What kind of gains can one expect? Small. You’re explicitly reading and writing the same amount of memory and performing the same amount of work at each cell. If you want real speed gains this isn’t the place to look. Any speed gains stem from moving less memory around in the memory architecture. One thing to note is that all the gains are not local the “thread” where this is occurring…the reduced pressure on memory allows other threads to progress (assuming they’re accessing). What I’m only single threaded! ORLY? You at least have two more: GC and compiler.
I’ve added a few comments and I’ll toss together a RayGrid2D example.

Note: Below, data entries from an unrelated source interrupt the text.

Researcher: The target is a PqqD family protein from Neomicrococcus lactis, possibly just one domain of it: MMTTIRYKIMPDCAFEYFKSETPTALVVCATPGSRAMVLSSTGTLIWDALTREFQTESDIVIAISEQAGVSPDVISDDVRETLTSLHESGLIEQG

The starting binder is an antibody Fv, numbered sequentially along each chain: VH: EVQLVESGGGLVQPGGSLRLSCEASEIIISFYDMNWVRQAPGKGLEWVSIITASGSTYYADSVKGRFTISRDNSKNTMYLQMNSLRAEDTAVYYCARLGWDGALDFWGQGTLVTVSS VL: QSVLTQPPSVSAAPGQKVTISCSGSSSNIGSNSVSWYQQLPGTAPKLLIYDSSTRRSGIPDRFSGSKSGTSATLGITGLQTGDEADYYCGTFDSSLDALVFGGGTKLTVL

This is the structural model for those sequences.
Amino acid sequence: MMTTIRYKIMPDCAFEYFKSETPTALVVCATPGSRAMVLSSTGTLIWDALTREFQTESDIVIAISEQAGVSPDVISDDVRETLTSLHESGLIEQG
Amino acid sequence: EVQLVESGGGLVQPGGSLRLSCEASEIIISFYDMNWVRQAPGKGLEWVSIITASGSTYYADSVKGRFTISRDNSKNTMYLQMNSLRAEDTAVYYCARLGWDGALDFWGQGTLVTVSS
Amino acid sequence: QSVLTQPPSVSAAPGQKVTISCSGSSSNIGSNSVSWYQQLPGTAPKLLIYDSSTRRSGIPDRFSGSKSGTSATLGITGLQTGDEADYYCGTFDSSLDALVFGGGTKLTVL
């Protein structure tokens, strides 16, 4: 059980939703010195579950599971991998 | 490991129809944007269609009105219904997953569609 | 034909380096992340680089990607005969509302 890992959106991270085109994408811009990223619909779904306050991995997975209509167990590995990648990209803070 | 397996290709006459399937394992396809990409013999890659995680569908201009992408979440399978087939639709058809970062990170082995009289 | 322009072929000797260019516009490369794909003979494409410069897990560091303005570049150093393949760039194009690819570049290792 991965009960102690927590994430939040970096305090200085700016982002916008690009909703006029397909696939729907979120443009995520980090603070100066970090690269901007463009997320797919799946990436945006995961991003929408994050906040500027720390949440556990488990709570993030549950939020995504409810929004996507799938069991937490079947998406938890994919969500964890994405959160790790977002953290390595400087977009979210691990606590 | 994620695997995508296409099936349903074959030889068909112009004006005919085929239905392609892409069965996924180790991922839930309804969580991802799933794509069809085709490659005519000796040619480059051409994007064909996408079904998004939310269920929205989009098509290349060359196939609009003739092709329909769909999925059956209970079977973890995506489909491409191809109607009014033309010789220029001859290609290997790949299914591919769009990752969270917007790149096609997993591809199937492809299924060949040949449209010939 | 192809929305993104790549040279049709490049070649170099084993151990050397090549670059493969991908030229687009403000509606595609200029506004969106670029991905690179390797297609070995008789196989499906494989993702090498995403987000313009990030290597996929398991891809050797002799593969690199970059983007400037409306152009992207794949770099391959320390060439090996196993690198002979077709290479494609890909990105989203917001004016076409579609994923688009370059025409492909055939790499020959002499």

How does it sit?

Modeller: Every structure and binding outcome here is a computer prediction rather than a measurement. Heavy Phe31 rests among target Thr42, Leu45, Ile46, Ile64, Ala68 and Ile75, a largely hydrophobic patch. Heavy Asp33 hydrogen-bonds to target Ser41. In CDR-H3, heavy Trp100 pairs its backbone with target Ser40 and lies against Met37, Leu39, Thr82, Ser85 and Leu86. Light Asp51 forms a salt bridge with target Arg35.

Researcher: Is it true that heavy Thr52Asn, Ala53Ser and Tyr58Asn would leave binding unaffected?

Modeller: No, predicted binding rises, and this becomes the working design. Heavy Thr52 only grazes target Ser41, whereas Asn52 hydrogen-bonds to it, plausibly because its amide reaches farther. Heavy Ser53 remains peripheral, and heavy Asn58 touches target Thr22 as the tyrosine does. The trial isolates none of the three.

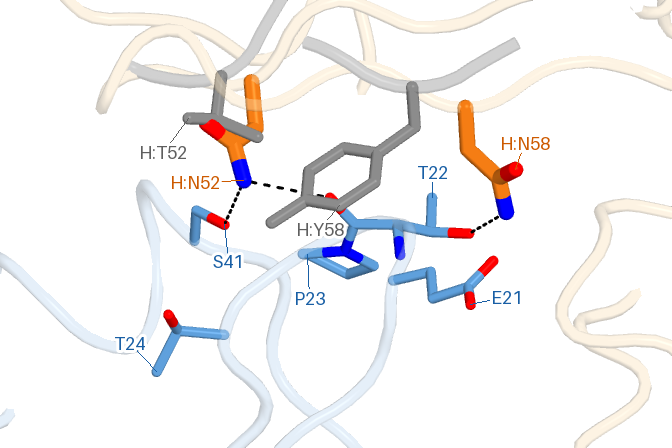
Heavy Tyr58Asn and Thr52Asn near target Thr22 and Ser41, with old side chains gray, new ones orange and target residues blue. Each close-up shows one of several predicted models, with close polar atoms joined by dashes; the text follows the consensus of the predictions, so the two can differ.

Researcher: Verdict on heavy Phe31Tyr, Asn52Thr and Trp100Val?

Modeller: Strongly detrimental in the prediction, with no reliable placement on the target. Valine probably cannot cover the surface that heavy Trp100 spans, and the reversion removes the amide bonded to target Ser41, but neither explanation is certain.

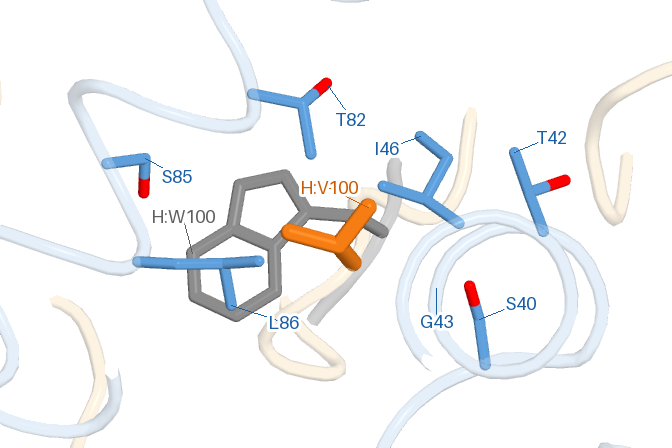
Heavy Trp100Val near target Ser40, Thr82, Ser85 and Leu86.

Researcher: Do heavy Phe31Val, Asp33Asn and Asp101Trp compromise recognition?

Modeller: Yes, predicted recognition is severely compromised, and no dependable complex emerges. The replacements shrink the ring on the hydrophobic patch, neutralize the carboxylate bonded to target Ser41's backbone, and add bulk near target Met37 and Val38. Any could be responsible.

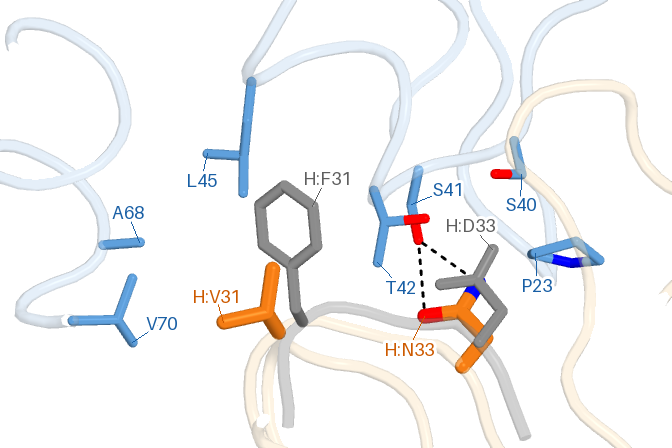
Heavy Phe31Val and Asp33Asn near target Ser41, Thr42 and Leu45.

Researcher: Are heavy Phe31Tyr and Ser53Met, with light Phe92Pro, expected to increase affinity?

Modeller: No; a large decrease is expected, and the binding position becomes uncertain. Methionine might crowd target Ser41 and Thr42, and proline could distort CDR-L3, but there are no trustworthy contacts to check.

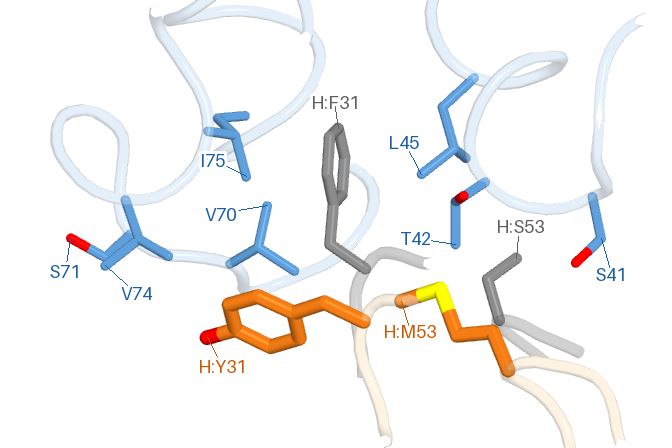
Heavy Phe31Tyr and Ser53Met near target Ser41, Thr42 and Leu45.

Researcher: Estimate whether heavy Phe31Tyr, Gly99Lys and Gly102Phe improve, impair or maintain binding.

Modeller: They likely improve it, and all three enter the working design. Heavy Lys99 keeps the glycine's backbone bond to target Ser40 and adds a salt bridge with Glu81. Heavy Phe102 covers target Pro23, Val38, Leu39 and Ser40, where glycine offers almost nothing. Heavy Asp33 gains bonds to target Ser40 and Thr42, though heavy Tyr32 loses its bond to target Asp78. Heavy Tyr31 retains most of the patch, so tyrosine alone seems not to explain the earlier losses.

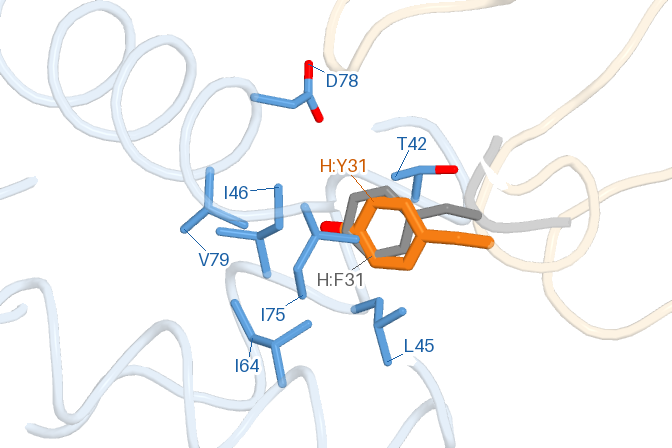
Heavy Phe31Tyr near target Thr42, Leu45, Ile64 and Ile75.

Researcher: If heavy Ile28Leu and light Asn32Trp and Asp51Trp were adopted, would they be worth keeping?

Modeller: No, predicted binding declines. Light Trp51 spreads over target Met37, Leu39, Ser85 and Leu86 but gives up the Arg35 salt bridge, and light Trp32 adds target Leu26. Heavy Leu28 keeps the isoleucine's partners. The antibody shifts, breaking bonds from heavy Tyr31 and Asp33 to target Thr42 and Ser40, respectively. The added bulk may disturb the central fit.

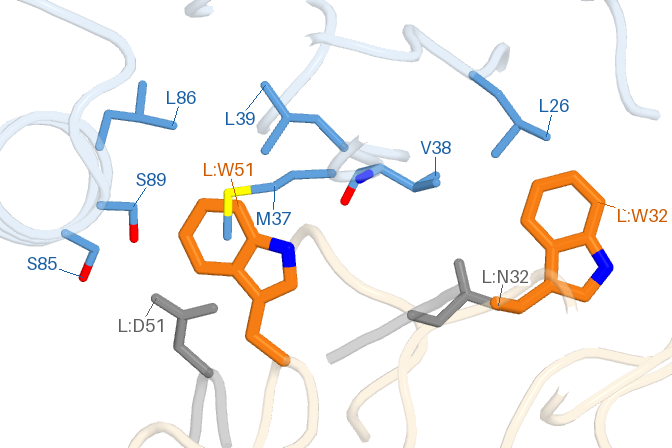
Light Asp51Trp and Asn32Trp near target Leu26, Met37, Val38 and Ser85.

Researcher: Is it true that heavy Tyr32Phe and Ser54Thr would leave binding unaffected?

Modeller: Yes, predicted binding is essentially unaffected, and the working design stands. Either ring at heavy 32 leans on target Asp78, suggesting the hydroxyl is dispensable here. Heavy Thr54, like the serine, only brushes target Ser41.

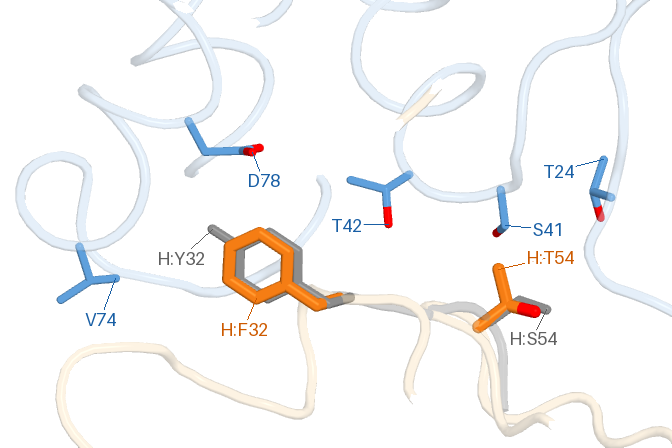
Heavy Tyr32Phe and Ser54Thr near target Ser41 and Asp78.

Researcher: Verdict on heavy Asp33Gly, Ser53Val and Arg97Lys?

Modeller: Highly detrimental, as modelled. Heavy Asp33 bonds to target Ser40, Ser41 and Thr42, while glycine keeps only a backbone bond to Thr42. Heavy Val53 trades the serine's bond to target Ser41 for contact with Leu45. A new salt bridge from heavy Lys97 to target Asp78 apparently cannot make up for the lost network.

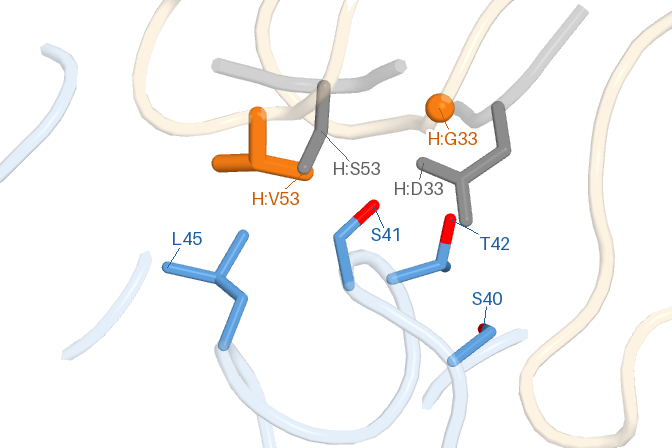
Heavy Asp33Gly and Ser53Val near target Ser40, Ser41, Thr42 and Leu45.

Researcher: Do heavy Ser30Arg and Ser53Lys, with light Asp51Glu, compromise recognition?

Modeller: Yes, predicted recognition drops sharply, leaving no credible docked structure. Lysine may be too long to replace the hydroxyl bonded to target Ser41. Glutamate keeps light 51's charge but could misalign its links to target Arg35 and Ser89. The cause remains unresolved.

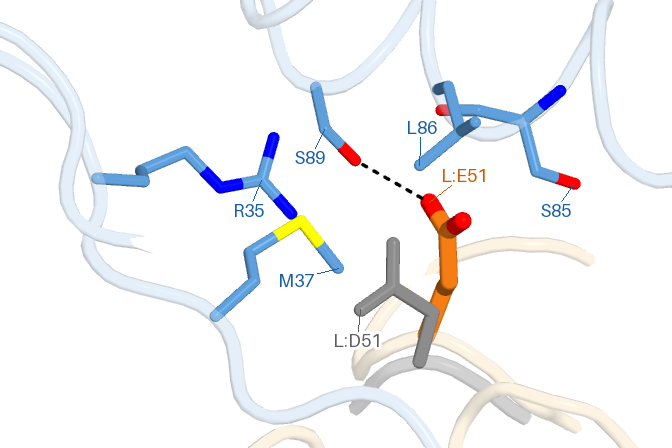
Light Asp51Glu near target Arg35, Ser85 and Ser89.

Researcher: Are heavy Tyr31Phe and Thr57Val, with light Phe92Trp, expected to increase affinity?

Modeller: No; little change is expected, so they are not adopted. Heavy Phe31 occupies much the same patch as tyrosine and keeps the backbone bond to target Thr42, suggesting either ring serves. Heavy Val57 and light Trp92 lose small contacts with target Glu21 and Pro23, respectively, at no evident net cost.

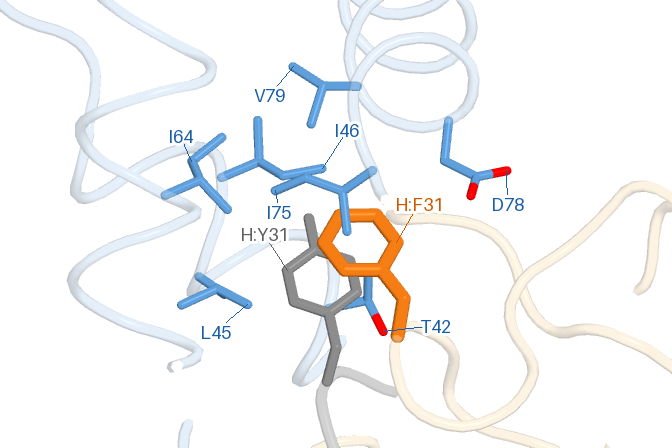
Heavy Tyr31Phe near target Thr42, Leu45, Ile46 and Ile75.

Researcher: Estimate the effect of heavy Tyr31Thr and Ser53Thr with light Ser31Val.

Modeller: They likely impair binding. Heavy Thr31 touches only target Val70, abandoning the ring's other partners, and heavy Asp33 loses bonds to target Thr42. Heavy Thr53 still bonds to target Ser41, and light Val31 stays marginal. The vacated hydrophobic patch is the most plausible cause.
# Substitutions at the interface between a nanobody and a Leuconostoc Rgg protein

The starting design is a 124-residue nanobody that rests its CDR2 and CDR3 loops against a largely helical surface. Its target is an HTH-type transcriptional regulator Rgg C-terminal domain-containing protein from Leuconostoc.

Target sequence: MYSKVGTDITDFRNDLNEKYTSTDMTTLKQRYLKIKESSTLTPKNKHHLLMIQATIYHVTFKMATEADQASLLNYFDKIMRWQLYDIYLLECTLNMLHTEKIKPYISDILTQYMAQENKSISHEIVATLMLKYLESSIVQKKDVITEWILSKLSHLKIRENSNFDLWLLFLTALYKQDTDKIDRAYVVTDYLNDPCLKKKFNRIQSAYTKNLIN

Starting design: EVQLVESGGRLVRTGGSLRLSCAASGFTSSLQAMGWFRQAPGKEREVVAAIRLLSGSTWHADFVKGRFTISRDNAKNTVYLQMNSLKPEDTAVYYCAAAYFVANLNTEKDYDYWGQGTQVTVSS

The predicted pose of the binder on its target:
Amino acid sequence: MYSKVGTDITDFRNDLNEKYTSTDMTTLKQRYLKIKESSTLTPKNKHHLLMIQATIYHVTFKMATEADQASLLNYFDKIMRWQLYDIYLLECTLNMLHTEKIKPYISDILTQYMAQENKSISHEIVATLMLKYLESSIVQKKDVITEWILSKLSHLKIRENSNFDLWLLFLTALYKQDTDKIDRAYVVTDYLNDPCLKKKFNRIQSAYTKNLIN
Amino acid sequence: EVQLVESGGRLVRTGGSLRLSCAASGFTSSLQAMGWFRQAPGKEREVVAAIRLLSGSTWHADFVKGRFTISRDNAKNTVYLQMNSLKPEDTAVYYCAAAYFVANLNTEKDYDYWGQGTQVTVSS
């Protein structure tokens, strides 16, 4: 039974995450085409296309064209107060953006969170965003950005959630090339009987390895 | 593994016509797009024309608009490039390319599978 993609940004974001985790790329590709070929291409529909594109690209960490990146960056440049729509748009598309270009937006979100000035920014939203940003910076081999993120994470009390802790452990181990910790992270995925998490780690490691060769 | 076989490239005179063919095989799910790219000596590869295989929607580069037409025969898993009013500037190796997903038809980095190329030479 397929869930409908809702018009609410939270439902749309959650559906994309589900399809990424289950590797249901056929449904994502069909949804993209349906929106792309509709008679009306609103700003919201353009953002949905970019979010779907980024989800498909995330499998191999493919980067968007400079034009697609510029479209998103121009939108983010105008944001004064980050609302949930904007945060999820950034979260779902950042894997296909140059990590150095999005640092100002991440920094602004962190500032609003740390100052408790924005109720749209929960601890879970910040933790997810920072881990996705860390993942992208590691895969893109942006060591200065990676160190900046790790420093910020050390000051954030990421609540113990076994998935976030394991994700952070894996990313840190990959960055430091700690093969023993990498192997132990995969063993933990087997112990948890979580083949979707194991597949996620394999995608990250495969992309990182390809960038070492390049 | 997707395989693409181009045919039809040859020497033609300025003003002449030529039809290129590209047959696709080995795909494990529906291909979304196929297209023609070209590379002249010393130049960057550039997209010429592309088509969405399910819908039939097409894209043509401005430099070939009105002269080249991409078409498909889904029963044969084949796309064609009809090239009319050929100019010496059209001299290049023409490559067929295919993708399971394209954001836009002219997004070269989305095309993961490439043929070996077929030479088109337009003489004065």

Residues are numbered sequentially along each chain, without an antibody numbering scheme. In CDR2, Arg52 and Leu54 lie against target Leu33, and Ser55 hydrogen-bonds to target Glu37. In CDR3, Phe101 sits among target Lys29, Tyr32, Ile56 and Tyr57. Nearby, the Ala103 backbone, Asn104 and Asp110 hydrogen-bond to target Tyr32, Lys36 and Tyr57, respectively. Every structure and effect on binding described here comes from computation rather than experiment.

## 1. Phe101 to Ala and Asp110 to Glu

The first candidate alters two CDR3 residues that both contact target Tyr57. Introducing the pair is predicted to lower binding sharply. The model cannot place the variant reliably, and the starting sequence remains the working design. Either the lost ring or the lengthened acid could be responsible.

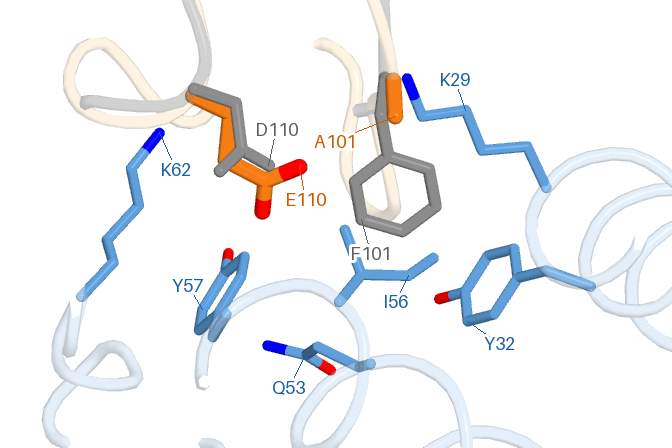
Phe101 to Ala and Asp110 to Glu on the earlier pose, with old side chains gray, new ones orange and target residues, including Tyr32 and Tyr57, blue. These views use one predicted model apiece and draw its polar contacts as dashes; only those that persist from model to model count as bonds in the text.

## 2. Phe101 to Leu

I might particularly have use for these mappings at some point… a way down the line, when I’m really scraping the barrel for performance optimisations. My 2D maps are 256x256 in size, and each cell is a long (packed bits representing 12 fields), and I’ve got say 4…8 threads accessing it, for maybe 6,000 entities or so, usually not in a random fashion but scanning. It’d be interesting if there was some sort of visual system to represent cache misses and so on with respect to the usage of a data structure.
Cas
That’s the spirit! And the exact use case.